This past week has been an eventful one. For the past two months, I have been researching areas of overlap between the ACCESS program’s four core components. My efforts have been principally focused on developing practical recommendations for improving the operation of Civil Society Organizations that have a firm foundation in new and established theoretical models. Specifically, I have been reading scholarly articles about online crowdfunding behavior, business treatises on social media marketing, social psychology studies on volunteerism, as well as assessments of the unique social characteristics of former communist countries. I would like to say the topics overlap nicely, but I would be lying. Most of the business and psychology studies readily available online tend to sample westerners. In contrast, regional experts caution against the feasibility of importing western development models into Central Asia. As a result, if I apply general trends drawn from western research, then I risk underestimating cultural differences that may effectively render a recommendation useless.
Additionally, studies of Georgia specifically tend to correspond with major political events. A great deal of published research corresponds with the 2008 Russian invasion or the Rose Revolution in 2003. As a developing nation, Georgia’s operational environment is constantly changing. In-depth assessments of Georgian culture from six or eleven years ago simply no longer correspond with recent survey data. The information landscape is fragmented. Moreover, many academics are justifiably hesitant to go beyond describing correlations or inferring relationships between complex social ideas. I am reminded of Professor Stern’s comment that correlation is not causation: buying an ashtray does not increase one’s likelihood of acquiring lung cancer (hopefully).
I find myself having to periodically stand up and walk away from my computer for a few minutes. My attempts to understand the nuisances within each field and respect the limits of reasonability tend lead to long-winded sentences (case in point). How many times can one say however and still say something? After writing a couple hundred pages of commentary, I have to force myself to actually say something useful. In the end, the ACCESS program is action oriented and focused on practicality. Last Friday, I distilled my research into a list of specific recommendations and I am hopeful one or two will make their way into the ACCESS year two work plan.
I have recommended a partnership with select Georgian business in developing a Georgian language crowdfunding site that is similar in nature to Kickstarter. Ideally, the site will incorporate fixed, all-or-nothing fundraising deadlines to combat the steady decline in donations that most long term projects tend to experience. While other sites already exist, transaction fees and the lack of Georgian language support will bar a large number of Georgians who don’t speak English and lack reliable income from meaningfully contributing to local projects. Despite economic hardships, most Georgian’s regularly give. The challenge is to run a lean operation where small scale donations can still effectively yield a net benefit.

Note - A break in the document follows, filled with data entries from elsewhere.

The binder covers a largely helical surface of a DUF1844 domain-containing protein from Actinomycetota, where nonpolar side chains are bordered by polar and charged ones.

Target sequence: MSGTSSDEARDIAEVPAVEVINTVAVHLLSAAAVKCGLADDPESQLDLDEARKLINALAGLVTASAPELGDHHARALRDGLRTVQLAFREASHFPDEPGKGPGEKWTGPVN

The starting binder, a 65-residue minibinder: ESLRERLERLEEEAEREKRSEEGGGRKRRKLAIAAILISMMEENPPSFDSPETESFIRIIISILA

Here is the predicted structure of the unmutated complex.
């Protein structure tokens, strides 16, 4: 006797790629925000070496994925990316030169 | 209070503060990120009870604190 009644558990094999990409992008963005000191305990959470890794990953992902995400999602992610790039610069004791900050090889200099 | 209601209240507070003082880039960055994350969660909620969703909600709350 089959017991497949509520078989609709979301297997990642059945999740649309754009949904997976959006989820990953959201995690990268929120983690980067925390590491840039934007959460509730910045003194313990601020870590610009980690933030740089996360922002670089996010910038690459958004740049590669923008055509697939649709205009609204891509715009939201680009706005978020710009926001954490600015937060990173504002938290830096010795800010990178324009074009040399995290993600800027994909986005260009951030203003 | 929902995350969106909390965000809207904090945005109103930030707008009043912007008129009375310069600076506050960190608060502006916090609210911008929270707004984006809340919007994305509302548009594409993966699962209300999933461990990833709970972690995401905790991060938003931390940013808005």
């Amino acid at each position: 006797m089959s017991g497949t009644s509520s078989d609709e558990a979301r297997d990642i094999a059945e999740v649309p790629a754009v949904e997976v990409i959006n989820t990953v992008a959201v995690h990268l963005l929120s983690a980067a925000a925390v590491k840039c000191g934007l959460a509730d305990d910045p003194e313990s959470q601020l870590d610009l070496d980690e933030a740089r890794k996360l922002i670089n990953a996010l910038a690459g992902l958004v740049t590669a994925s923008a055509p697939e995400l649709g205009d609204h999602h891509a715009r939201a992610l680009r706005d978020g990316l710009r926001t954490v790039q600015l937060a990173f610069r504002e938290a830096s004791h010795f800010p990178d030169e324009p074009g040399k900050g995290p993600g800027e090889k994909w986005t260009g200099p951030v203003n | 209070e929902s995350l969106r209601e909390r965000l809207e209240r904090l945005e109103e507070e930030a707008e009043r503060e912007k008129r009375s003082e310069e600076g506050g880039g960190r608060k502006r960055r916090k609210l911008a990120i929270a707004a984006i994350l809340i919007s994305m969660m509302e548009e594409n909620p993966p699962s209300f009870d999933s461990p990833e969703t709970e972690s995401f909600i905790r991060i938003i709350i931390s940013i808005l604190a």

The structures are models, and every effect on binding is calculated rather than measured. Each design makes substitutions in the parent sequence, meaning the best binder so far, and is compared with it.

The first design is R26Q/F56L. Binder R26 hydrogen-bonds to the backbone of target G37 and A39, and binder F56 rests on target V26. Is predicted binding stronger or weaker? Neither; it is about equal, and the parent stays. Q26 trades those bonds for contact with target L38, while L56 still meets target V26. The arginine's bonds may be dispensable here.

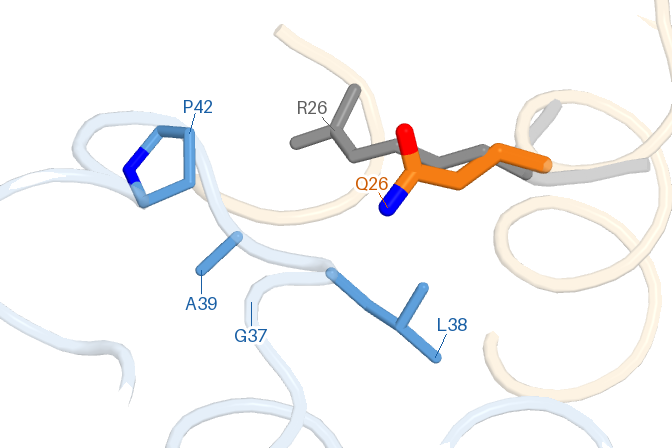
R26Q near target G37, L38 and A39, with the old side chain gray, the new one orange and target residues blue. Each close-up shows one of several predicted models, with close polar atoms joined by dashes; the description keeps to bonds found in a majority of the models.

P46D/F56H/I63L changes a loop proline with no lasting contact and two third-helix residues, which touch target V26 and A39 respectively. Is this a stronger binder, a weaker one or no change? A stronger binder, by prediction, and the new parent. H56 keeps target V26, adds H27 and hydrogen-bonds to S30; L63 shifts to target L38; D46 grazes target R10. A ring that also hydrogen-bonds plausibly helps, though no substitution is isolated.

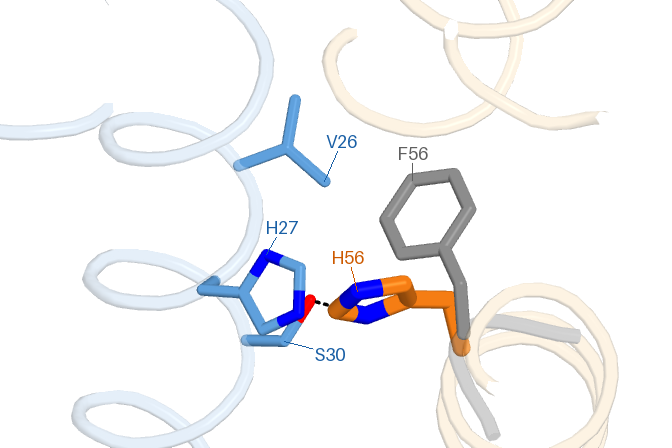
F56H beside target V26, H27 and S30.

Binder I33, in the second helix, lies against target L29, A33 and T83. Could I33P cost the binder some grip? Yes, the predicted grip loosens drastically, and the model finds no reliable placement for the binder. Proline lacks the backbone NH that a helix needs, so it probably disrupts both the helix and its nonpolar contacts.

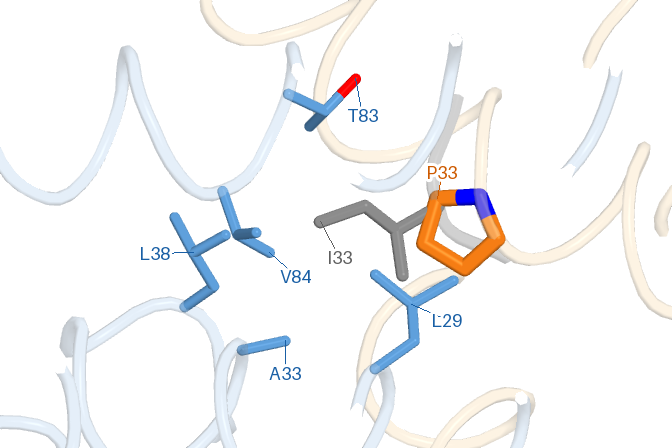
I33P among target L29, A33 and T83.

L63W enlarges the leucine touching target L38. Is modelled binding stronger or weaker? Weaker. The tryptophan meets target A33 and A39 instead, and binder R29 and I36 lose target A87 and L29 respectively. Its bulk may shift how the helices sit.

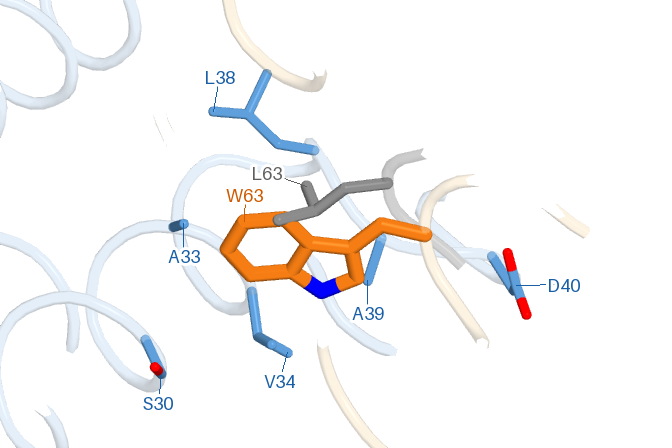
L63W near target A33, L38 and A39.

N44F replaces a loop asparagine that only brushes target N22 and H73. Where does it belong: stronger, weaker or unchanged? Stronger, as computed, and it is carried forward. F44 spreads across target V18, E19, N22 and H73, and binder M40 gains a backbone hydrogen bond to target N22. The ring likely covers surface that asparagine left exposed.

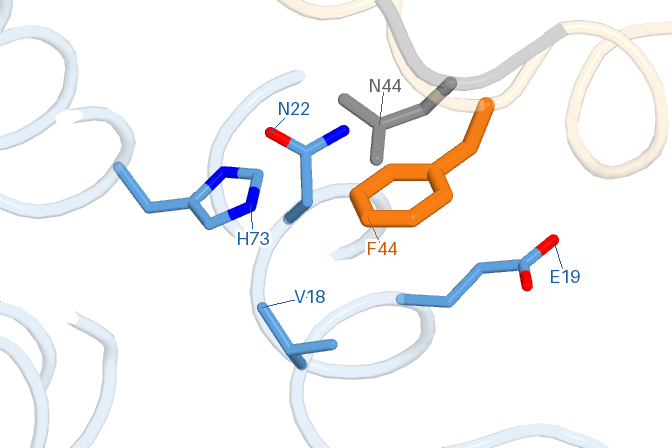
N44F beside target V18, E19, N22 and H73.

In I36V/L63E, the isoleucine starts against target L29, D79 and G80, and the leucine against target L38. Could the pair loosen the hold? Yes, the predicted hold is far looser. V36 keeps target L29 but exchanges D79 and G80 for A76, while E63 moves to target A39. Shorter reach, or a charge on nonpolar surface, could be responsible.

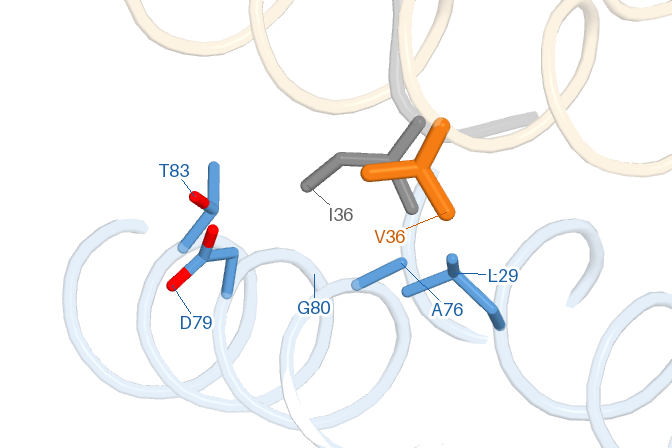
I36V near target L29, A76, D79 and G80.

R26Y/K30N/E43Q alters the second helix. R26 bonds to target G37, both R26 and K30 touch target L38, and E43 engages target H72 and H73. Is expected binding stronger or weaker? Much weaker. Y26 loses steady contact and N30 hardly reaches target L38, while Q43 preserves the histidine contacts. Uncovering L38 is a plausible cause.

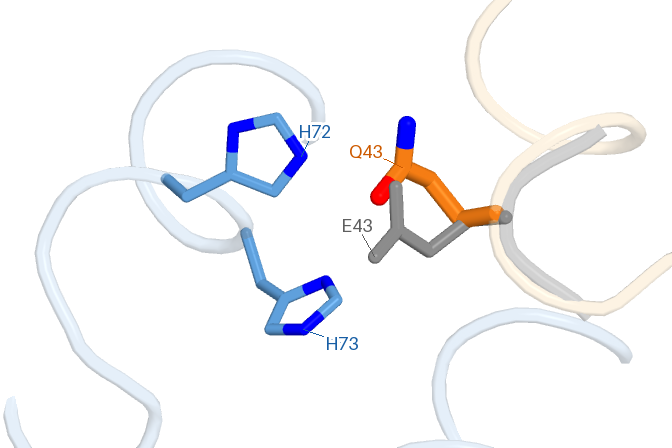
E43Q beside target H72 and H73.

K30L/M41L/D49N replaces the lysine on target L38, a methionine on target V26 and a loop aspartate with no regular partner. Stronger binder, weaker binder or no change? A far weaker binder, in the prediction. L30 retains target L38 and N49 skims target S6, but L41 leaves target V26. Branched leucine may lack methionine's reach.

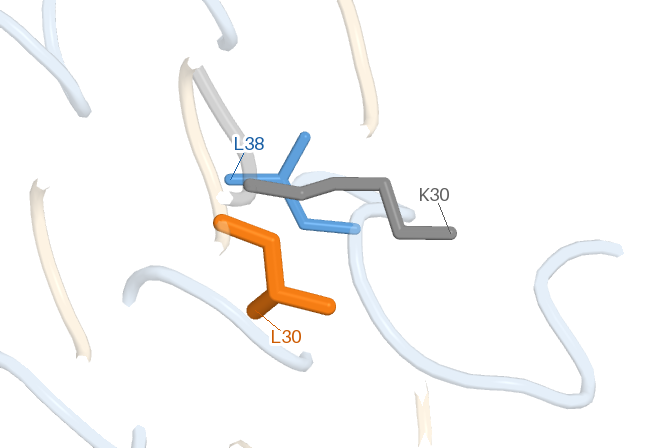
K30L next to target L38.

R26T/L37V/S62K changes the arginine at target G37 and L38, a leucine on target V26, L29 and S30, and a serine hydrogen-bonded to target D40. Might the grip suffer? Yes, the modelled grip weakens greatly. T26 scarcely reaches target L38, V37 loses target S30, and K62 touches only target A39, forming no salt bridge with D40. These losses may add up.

Because Georgian Non-government Organizations (NGOs) are not widely trusted, the site should also support art projects as a means to attract skeptical sub-groups to the site. Strategic partnerships with national businesses are a must to build legitimacy. Hopefully, NGOs can also partner with influential local celebrities to support their future projects via the platform in exchange for media coverage. In tandem with development, NGOs need to be trained to improve upon their ability to develop persuasive project pitches. Despite being an online tool, crowdfunding success is closely tied with offline factors like geography and interpersonal relationships. At this time, few NGOs can meaningfully rally significant local support for their existing projects. As a result, their projects would be unlikely to gain the initial funding momentum necessary to succeed online.

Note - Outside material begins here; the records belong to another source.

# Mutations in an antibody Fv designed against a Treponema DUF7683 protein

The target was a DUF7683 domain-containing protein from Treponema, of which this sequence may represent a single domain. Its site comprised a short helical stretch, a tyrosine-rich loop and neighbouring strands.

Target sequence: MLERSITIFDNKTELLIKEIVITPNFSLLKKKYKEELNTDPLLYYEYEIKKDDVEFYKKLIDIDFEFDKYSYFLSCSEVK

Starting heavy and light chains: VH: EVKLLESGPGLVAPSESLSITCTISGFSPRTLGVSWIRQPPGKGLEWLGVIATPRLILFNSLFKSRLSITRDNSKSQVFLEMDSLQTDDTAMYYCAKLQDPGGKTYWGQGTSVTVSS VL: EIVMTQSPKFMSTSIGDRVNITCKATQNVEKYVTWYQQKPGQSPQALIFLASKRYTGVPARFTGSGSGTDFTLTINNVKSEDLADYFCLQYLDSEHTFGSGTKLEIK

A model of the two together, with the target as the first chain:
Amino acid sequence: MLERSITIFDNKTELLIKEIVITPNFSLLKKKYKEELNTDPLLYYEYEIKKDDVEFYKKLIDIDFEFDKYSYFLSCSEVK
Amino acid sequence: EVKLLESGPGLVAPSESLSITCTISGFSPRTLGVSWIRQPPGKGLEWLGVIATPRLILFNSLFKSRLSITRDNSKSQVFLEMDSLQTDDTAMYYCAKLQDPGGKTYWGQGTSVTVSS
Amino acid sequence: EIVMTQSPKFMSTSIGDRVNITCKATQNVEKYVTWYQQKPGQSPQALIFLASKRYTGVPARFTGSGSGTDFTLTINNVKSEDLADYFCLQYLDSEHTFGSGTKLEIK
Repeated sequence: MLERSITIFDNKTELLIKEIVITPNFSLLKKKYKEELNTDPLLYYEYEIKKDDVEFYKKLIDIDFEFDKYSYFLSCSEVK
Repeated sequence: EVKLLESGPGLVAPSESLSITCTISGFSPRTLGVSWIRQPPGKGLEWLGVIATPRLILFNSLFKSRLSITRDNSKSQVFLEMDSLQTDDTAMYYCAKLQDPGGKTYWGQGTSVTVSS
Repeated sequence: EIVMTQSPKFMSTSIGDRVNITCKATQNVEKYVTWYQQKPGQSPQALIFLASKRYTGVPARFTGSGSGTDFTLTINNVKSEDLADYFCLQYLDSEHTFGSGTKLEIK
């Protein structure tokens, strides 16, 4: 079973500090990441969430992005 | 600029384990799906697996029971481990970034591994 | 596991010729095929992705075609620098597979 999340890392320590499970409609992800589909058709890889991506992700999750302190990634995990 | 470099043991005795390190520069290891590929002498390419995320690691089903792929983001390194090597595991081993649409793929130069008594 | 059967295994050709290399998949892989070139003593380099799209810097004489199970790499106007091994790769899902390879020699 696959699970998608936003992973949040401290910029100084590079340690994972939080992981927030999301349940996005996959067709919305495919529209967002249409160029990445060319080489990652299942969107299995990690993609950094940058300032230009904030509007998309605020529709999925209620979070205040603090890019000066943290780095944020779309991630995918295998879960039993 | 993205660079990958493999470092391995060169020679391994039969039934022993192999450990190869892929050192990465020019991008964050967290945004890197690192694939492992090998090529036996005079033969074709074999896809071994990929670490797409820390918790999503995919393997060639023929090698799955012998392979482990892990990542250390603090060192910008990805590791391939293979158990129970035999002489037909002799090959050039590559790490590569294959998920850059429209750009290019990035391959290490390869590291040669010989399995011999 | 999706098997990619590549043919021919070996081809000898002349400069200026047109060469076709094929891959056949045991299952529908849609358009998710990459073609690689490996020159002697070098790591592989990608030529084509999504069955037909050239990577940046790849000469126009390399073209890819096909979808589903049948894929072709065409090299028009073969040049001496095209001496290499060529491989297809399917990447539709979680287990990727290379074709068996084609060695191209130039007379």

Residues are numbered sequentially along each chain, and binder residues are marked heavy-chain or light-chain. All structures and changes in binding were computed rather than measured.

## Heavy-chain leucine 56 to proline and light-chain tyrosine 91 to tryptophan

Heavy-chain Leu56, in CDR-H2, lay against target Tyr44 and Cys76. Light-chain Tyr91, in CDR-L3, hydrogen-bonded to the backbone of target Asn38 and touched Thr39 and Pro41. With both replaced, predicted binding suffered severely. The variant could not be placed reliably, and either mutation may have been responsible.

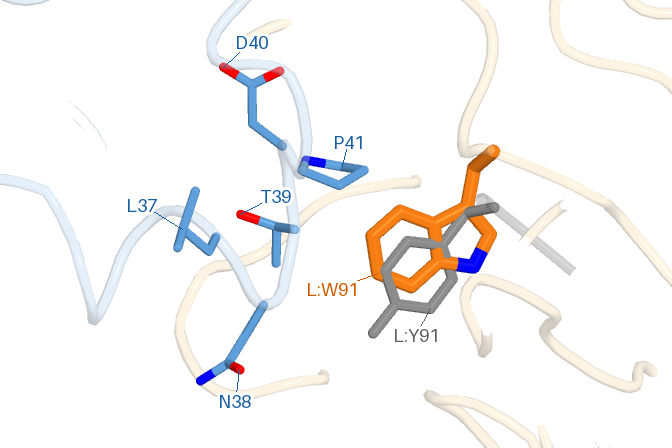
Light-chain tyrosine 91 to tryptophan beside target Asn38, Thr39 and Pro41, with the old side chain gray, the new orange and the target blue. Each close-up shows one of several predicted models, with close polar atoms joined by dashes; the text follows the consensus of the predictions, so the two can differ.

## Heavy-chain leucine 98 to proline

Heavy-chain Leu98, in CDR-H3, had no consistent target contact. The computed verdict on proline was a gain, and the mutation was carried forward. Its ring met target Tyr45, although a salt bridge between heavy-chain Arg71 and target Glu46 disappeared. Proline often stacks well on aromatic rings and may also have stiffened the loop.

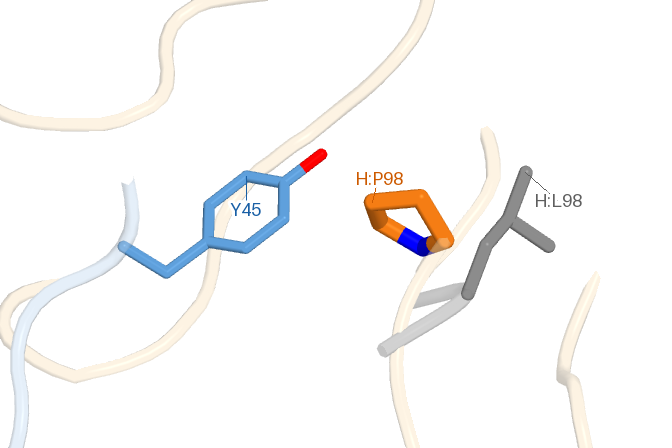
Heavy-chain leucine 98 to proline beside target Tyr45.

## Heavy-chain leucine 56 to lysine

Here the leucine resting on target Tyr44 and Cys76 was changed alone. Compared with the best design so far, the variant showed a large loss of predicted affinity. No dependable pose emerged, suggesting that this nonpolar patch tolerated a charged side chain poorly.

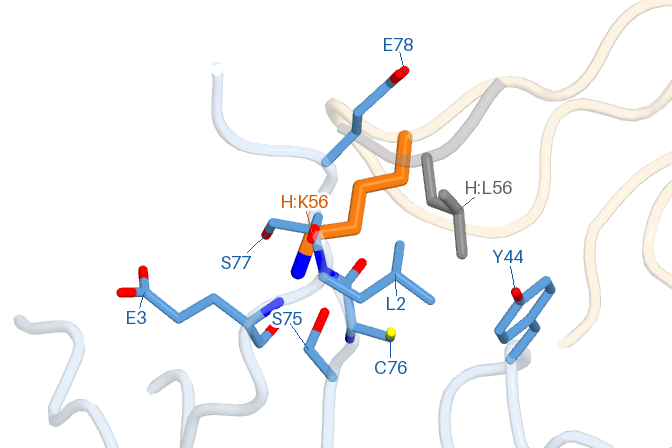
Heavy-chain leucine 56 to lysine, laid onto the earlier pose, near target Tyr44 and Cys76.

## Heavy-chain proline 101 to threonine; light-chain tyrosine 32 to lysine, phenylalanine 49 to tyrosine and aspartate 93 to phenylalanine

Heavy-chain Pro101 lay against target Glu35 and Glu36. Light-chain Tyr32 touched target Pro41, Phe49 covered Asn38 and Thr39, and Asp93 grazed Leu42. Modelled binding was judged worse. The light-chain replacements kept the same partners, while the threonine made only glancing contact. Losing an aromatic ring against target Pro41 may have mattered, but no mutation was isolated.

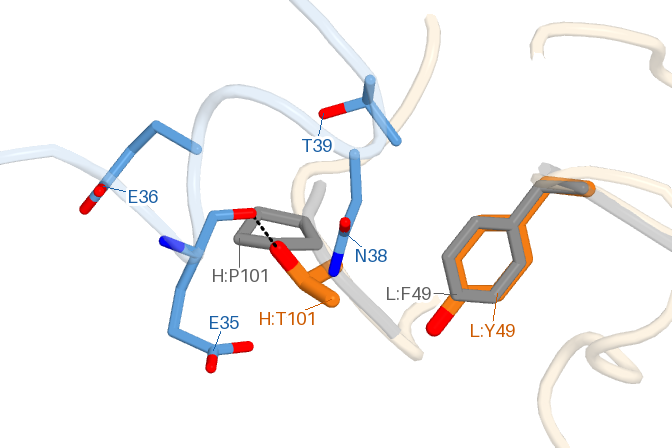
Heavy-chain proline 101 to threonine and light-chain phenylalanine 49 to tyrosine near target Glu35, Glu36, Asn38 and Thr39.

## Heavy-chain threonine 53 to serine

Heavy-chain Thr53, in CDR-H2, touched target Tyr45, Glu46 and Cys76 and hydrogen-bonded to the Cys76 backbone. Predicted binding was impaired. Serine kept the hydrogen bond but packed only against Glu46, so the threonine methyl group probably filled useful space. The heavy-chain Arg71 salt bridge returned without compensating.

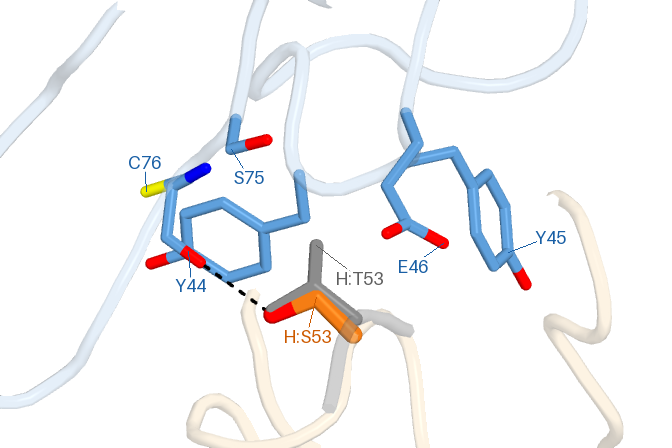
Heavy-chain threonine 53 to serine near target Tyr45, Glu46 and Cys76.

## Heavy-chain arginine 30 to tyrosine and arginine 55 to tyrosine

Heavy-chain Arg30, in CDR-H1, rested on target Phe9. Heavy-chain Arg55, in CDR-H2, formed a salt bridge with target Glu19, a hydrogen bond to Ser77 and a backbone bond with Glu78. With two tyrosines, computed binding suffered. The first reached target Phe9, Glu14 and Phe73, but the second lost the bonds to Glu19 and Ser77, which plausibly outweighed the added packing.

Fundraising online is problematic as well. Unlike westerners, Georgians favor cash to credit. Many Georgians don’t have bank accounts. Most pay their bills in cash using kiosks that are provided by third party intermediaries. Remote fundraising in Georgia will likely reach a larger audience if the online platform can be integrated with bill pay kiosks. Moreover, more than half of Georgians don’t have access to the internet. Yet, many Georgians have access to affordable cell phone plans. Any national fundraising effort would need to be accessible and marketable offline. Unlike US charities like the Salvation Army that are having to find a way to modernize, Georgian NGOs are having to learn how to go offline and appeal to norms from an era many well-educated, westernized administrators may rather forget.

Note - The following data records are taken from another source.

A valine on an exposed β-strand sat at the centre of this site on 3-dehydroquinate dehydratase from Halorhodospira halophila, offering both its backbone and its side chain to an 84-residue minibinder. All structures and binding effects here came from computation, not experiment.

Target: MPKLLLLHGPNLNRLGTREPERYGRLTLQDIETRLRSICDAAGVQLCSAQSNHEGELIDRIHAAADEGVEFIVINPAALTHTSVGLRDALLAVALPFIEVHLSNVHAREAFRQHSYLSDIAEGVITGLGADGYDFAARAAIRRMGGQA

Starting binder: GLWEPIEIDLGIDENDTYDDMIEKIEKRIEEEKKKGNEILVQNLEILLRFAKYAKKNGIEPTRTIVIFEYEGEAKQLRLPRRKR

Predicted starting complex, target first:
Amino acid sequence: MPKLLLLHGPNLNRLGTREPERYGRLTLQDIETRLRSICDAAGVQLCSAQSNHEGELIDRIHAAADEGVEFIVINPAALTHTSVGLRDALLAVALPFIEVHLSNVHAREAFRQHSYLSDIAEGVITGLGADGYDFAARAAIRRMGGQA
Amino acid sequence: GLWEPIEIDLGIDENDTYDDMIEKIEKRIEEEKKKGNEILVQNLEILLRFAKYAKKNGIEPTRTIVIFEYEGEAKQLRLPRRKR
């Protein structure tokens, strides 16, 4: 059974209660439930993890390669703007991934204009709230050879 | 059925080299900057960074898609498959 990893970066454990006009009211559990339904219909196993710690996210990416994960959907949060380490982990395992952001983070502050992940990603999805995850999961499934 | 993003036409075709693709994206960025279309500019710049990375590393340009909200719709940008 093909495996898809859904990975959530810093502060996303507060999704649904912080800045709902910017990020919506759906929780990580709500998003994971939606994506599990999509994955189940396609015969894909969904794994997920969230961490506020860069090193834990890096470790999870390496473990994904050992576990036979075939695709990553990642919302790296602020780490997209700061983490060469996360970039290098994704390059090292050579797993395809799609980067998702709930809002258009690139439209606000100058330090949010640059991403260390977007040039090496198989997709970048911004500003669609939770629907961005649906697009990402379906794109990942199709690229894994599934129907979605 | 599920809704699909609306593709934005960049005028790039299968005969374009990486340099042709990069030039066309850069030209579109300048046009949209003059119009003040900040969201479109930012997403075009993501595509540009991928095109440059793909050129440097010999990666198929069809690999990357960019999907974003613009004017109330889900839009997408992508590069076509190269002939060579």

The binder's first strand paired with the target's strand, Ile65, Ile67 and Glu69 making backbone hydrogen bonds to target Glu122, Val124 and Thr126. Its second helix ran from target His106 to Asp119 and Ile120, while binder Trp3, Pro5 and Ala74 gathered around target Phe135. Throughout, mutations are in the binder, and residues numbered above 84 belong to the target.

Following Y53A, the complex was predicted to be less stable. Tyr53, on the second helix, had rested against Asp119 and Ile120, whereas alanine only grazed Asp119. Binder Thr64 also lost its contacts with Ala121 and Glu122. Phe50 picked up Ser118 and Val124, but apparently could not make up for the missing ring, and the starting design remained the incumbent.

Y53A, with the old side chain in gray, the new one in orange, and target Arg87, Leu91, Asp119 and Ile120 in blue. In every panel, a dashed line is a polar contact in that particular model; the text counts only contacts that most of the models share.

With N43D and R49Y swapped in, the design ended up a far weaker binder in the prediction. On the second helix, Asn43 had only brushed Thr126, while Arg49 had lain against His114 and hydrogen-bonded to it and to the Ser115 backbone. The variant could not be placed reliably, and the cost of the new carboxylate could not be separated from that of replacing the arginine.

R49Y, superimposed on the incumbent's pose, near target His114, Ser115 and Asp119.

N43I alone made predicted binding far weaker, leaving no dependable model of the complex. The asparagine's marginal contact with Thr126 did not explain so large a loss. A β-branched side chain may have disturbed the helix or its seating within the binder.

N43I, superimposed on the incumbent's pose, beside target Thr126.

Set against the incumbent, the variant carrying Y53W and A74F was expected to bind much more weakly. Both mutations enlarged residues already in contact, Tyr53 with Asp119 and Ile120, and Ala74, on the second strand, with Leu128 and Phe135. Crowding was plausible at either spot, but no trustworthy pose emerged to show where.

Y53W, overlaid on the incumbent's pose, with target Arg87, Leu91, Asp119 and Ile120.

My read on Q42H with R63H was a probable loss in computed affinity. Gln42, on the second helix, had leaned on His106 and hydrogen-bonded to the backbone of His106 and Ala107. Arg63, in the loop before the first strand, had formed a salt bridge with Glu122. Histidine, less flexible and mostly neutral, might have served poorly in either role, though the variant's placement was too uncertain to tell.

Without going into too much detail for a blog post, I’ve written and recommended a great deal beyond simply launching a website integrated with bill pay kiosks. There is ample room for the “third sector” to grow in Georgia. But, there are significant trust issues that remain to be resolved. In the end, I am most struck by the Georgian people themselves who always seem ready to help one another. The real challenge for NGOs will be supplanting or meaningfully augmenting traditional forms of community assistance. Governments, borders, economies, and institutions radically change here, but families tend to abide.